No tiene relación con vacunas recientes ni con COVID. Es una marca antigua, común y esperada en quienes recibieron la BCG durante la infancia.
Qué es la vacuna BCG
La BCG es una vacuna usada para prevenir formas graves de tuberculosis, especialmente en niños. En Argentina, el Ministerio de Salud indica vacunar a los recién nacidos antes del egreso de la maternidad.
Su objetivo principal es reducir el riesgo de cuadros severos como meningitis tuberculosa o tuberculosis diseminada, que pueden ser especialmente peligrosos en la infancia.
a5c9026d-c070-4c54-b618-e8c76a521849
La vacuna se aplica en una sola dosis. Según la información oficial, esa dosis es suficiente, deje o no deje cicatriz visible.
Por qué deja una marca tan particular
La BCG se aplica por vía intradérmica, es decir, en una capa superficial de la piel. Esa forma de aplicación genera una reacción local controlada.
Después de la vacuna, puede aparecer una pequeña elevación o nódulo. Con el tiempo, esa zona puede transformarse en pústula, formar costra y cicatrizar.
Al sanar, muchas personas quedan con una marca redonda, levemente hundida o más clara que la piel alrededor. Esa es la cicatriz característica.

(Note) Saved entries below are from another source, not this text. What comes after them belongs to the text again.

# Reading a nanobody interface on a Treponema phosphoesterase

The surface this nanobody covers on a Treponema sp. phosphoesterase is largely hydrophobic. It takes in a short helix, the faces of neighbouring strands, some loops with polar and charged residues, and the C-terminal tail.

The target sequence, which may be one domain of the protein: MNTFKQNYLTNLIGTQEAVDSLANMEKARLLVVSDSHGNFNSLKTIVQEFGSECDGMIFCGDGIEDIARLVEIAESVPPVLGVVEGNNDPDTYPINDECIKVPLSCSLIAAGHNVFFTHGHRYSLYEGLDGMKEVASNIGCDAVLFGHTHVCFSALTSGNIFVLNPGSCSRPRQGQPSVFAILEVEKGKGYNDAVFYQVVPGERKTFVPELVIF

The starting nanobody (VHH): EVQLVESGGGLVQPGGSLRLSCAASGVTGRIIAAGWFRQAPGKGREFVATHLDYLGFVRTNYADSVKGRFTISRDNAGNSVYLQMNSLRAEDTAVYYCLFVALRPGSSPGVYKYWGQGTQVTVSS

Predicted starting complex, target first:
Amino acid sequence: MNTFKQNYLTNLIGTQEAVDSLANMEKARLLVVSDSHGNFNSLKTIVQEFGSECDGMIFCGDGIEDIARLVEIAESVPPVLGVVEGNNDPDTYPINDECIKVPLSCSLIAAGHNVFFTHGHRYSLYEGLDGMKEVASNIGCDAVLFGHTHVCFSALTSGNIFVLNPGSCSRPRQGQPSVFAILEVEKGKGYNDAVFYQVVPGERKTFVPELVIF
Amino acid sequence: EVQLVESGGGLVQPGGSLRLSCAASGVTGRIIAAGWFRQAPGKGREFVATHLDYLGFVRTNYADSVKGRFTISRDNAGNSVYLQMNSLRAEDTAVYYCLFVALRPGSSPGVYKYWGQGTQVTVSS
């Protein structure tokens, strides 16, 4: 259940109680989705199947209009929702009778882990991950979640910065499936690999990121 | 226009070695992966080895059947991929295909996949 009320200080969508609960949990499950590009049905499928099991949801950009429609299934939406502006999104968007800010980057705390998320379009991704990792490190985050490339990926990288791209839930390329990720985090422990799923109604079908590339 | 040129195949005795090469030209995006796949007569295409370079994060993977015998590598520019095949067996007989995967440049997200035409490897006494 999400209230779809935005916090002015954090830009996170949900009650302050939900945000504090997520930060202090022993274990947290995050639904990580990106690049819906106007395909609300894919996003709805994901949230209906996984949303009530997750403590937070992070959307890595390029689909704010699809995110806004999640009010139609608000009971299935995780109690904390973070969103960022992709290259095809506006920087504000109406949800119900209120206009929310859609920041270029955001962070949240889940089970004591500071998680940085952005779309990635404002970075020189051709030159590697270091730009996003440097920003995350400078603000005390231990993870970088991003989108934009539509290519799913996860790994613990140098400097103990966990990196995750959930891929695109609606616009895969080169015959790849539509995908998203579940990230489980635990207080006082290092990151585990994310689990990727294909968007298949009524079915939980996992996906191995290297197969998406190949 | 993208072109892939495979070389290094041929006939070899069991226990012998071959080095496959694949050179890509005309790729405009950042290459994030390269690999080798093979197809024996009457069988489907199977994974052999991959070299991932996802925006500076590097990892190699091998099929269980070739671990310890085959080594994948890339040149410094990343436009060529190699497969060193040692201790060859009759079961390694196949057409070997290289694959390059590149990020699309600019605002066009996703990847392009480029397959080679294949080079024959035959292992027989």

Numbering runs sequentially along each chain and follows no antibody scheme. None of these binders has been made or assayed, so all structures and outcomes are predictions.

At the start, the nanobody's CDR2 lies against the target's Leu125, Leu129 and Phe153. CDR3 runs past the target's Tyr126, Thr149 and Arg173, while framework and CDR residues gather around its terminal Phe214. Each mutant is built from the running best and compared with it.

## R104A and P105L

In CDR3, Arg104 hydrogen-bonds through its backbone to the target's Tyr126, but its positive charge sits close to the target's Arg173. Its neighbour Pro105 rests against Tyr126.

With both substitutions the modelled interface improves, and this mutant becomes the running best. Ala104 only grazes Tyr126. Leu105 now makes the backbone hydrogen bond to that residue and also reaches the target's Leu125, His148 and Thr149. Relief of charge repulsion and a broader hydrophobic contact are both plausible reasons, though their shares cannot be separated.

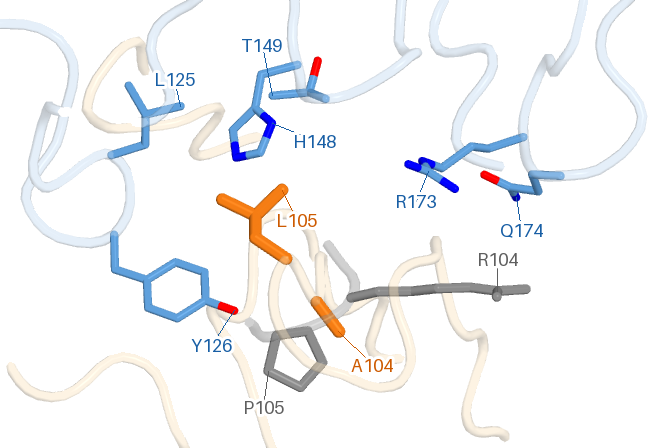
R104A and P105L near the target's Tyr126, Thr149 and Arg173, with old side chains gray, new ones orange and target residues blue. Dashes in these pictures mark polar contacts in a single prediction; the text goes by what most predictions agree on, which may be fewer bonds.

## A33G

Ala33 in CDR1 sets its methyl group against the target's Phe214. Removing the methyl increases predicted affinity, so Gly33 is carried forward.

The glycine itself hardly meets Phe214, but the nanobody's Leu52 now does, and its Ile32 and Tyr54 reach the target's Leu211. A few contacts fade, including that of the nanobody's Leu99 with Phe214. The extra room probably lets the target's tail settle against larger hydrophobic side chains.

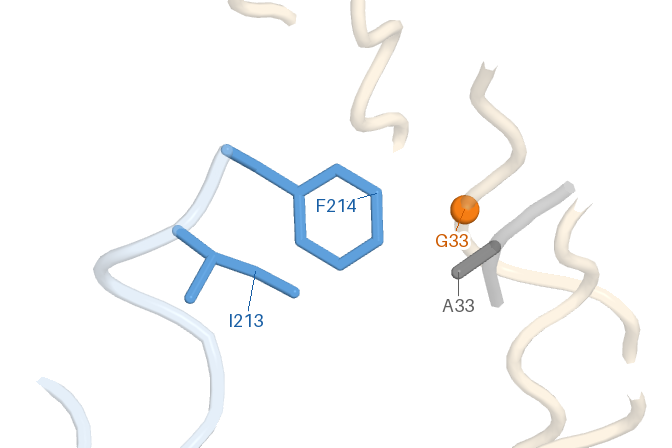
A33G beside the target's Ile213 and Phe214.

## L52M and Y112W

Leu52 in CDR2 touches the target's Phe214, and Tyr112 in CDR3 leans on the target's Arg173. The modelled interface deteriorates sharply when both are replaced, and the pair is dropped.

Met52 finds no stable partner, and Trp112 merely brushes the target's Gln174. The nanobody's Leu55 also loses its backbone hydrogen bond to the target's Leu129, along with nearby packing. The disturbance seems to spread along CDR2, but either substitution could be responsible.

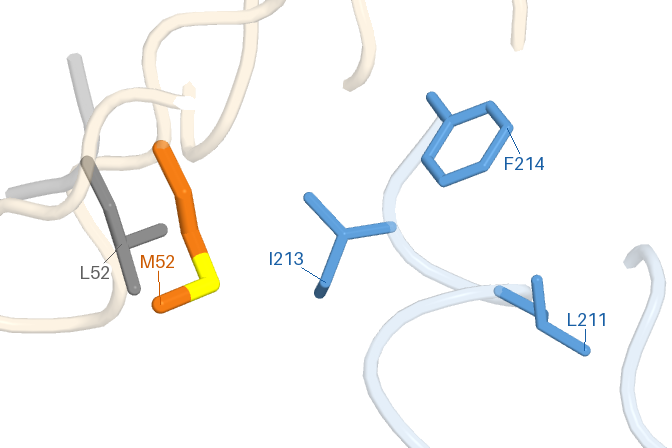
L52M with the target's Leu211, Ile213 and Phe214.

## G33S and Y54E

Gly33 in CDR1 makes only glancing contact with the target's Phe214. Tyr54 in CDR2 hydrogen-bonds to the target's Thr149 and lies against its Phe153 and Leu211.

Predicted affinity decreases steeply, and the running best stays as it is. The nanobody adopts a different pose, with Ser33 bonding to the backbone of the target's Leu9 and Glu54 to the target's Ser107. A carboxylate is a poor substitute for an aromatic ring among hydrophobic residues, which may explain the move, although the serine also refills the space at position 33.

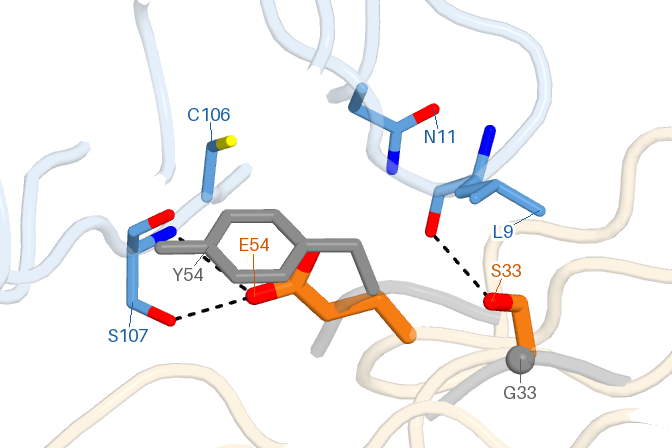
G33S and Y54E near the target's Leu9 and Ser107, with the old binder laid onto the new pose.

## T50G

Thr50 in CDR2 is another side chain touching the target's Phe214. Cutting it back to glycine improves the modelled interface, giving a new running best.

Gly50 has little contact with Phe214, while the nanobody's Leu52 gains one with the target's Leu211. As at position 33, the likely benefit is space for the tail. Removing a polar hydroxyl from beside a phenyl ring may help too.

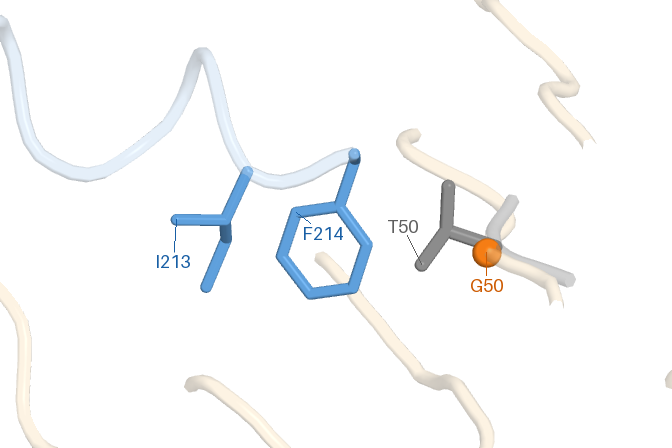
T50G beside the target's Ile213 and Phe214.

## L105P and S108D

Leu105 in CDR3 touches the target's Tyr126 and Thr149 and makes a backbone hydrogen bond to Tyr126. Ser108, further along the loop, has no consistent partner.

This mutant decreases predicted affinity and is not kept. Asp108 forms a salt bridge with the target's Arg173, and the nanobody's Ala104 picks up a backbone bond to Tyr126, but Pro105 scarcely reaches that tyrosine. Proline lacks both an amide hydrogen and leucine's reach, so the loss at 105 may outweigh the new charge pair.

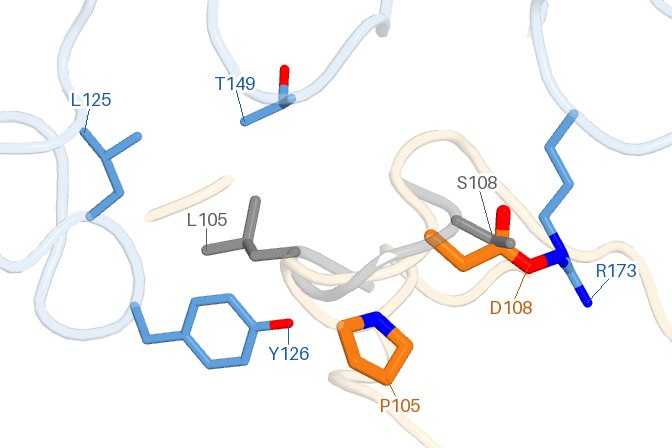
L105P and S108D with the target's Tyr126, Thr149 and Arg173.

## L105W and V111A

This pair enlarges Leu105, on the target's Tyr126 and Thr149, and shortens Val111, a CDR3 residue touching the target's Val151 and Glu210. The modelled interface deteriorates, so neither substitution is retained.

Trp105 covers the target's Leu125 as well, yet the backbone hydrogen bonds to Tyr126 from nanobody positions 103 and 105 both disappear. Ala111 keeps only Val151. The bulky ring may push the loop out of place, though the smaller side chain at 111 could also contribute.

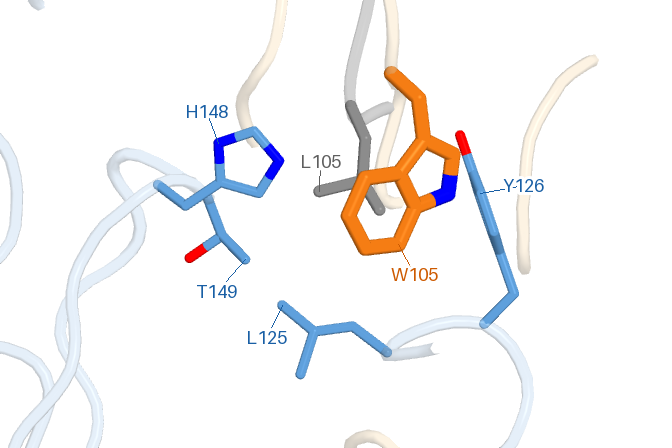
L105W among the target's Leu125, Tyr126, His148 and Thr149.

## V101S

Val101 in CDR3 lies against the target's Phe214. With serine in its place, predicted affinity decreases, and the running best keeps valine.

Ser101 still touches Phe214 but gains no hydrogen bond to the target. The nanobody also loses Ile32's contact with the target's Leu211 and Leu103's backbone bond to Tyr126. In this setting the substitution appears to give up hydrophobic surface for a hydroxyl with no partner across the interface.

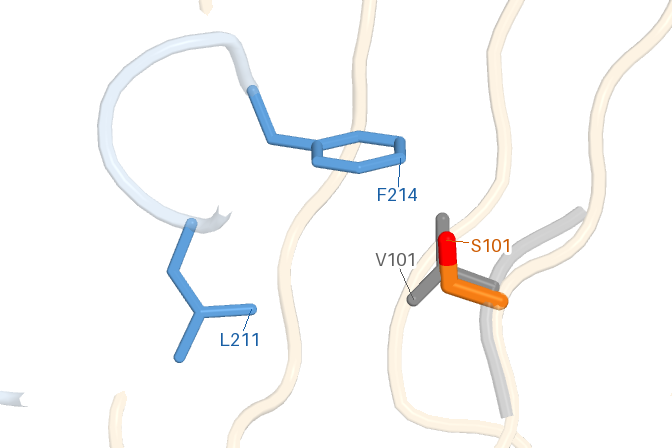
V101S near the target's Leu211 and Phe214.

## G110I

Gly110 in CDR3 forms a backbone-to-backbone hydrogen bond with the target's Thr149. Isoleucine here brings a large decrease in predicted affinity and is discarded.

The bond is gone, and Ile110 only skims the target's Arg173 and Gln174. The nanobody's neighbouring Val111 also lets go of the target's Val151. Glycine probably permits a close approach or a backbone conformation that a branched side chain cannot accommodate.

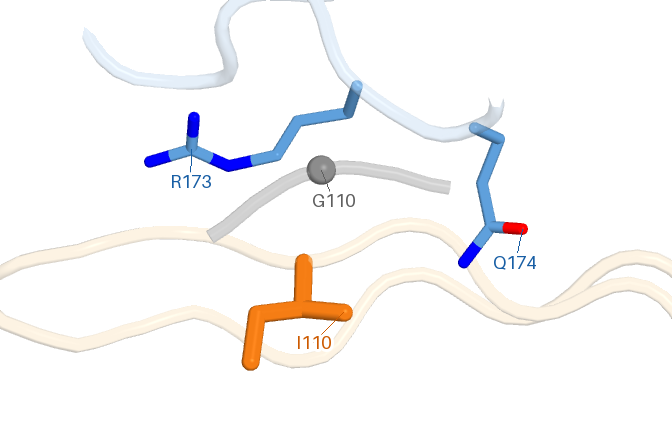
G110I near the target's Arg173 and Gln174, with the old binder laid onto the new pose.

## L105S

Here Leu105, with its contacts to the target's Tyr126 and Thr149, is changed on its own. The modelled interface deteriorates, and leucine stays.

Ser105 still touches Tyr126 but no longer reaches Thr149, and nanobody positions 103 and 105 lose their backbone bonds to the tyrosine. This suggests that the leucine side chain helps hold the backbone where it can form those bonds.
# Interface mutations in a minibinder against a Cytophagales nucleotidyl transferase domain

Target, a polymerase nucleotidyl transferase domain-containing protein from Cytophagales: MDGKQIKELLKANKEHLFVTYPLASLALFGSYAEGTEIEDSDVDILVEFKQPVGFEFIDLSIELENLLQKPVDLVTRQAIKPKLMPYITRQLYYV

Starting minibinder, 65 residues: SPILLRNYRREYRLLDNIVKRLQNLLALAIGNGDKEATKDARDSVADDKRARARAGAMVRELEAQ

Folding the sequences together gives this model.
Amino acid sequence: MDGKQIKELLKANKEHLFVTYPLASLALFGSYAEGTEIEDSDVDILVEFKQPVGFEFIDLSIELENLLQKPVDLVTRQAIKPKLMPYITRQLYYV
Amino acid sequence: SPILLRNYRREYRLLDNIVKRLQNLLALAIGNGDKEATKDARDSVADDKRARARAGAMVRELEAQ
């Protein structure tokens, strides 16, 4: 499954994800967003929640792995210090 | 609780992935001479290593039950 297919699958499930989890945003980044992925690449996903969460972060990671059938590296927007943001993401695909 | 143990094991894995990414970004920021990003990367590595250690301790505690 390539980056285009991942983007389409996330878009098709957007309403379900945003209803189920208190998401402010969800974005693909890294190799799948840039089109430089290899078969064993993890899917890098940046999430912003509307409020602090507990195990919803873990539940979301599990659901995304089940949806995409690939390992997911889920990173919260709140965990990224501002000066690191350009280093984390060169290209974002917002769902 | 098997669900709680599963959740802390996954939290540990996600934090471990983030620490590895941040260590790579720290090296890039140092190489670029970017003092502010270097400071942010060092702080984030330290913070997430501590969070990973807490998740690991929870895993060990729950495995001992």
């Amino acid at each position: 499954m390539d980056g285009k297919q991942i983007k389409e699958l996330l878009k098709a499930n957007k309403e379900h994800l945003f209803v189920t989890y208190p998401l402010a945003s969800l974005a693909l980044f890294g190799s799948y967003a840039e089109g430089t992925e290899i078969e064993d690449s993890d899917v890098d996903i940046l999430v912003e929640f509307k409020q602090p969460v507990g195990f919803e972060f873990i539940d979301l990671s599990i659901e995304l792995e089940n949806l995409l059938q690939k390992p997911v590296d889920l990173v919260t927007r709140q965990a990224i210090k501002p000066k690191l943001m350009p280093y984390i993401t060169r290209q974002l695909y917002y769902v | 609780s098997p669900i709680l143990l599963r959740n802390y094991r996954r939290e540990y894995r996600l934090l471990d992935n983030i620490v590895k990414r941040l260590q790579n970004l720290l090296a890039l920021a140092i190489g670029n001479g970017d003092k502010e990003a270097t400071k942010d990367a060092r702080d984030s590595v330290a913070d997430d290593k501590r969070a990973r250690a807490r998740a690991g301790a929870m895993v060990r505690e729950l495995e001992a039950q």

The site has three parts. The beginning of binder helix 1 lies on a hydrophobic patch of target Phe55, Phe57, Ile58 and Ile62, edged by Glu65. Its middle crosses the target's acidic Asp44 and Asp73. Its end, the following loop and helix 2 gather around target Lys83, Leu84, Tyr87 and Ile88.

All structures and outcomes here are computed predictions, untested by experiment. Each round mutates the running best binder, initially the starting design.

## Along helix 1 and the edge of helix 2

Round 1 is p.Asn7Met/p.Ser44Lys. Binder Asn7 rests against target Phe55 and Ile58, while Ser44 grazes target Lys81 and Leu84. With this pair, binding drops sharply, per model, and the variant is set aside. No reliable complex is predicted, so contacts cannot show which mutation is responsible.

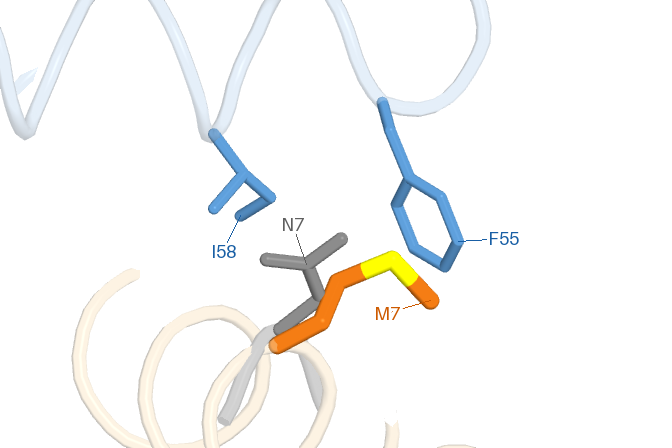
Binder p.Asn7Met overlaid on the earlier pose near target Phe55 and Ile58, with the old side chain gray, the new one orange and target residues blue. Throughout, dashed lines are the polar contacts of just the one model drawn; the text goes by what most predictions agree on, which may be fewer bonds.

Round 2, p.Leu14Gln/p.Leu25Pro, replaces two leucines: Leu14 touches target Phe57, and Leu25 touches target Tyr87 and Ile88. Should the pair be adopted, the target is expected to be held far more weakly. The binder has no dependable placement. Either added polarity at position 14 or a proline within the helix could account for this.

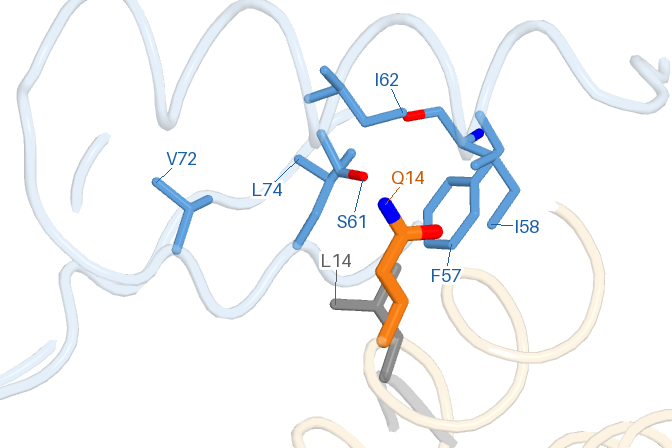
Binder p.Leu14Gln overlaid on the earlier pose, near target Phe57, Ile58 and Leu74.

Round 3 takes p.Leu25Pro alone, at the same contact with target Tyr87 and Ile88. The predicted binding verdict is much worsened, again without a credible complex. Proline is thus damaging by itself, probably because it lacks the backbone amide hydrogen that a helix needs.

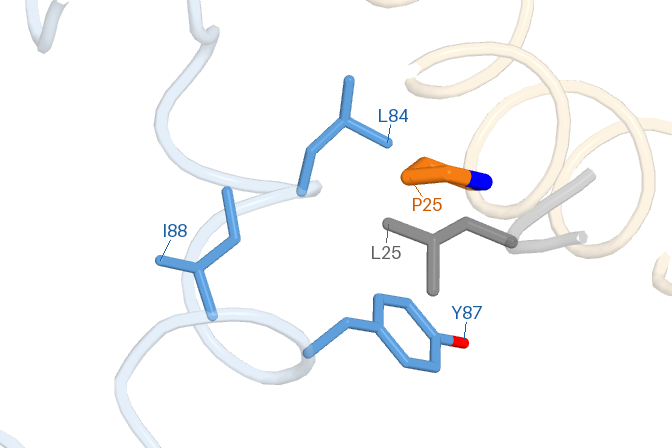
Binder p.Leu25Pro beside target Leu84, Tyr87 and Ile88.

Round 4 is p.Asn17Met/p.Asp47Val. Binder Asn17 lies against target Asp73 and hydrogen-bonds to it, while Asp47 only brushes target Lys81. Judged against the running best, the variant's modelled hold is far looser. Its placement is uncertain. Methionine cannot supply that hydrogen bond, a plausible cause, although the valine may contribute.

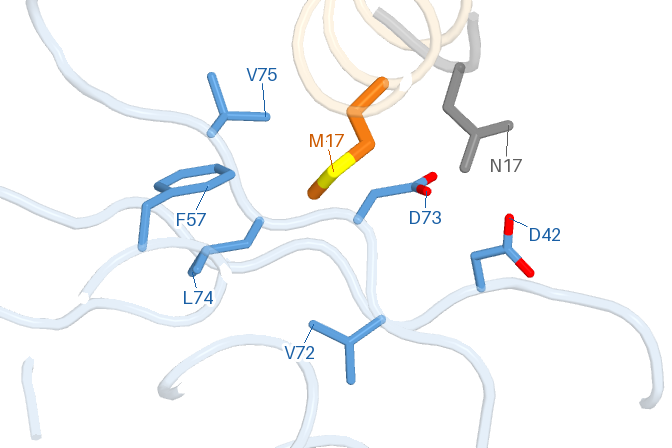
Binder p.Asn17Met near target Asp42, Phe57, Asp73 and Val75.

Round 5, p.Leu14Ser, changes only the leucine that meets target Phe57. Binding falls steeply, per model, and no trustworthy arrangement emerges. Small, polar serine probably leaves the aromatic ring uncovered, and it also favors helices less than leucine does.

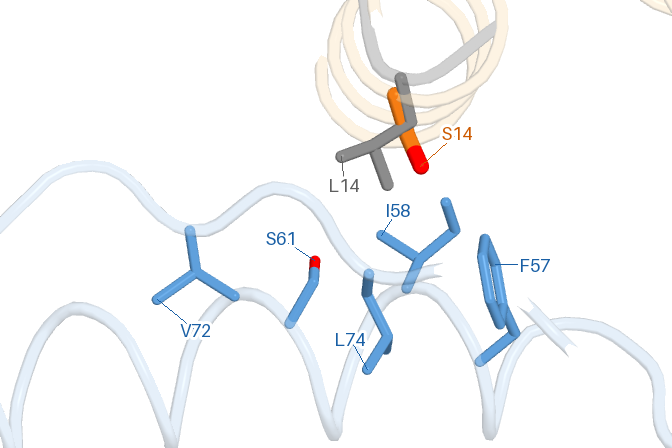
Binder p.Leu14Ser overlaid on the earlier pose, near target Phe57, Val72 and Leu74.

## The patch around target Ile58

¿Tener la cicatriz confirma que la vacuna “prendió”?
Durante mucho tiempo se asoció la cicatriz con una buena respuesta local. Por eso, muchas familias la miraban como señal de que la vacuna había generado reacción.
Sin embargo, el Ministerio de Salud argentino aclara que una única dosis es suficiente independientemente de que deje o no cicatriz.
Eso significa que la ausencia de marca no permite concluir automáticamente que alguien no esté vacunado. Lo más importante es revisar el carnet o registro de vacunación.
Cuándo consultar
La cicatriz ya formada no requiere tratamiento. Es una marca estable y normal en quienes recibieron la vacuna.
En bebés recién vacunados, sí conviene consultar si aparece fiebre alta, secreción abundante persistente, inflamación importante, dolor intenso o ganglios muy aumentados.